## [What is expected]
Starting at the first line of the records below, transcribe each line exactly, ending with the line that contains "The two are".

## [Data for this exercise]

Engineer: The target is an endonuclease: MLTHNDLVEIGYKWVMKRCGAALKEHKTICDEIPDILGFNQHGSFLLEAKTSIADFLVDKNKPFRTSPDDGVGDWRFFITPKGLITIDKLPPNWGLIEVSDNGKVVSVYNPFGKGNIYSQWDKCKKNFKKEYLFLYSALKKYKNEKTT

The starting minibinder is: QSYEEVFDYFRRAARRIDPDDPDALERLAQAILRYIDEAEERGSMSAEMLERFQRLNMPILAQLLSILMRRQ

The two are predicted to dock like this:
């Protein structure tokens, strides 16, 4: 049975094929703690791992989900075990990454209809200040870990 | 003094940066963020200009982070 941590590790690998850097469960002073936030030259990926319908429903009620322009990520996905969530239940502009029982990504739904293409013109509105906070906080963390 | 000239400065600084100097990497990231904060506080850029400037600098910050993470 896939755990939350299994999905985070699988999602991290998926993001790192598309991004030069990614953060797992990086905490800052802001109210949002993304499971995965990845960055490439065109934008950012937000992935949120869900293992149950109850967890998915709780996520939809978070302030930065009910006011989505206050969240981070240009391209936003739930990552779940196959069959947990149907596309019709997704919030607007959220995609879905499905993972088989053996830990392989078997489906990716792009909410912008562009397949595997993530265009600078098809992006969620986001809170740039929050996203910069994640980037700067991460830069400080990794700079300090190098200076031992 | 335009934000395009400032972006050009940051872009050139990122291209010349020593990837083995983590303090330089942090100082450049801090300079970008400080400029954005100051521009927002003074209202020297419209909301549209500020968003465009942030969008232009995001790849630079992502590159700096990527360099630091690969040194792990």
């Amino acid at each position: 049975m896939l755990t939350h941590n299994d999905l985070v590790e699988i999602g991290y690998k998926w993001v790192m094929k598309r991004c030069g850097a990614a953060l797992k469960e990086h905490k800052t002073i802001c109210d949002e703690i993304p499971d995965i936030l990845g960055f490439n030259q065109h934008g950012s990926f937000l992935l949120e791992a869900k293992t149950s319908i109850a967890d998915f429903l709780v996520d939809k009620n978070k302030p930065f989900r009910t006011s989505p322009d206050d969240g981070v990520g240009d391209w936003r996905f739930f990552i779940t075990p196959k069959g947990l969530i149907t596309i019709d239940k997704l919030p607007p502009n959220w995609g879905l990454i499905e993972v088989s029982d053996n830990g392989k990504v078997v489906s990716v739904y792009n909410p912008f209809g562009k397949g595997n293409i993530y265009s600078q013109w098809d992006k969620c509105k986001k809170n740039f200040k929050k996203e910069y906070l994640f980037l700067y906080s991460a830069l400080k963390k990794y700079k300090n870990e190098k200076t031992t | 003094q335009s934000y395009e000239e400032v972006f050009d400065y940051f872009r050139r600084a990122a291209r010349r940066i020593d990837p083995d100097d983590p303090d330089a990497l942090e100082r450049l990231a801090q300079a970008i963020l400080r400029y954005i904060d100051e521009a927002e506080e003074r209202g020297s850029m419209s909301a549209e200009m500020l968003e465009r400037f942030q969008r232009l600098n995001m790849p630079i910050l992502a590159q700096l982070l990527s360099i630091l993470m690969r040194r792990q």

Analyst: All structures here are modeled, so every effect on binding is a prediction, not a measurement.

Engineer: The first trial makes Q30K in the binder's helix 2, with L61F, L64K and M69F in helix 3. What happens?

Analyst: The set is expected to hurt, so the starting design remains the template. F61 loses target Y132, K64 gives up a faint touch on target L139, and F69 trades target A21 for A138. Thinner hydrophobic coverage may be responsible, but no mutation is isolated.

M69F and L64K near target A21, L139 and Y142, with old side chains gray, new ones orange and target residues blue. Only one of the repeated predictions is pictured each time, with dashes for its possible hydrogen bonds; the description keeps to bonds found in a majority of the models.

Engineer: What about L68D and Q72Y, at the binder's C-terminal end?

## [Result for this task]
Engineer: The target is an endonuclease: MLTHNDLVEIGYKWVMKRCGAALKEHKTICDEIPDILGFNQHGSFLLEAKTSIADFLVDKNKPFRTSPDDGVGDWRFFITPKGLITIDKLPPNWGLIEVSDNGKVVSVYNPFGKGNIYSQWDKCKKNFKKEYLFLYSALKKYKNEKTT

The starting minibinder is: QSYEEVFDYFRRAARRIDPDDPDALERLAQAILRYIDEAEERGSMSAEMLERFQRLNMPILAQLLSILMRRQ

The two are predicted to dock like this:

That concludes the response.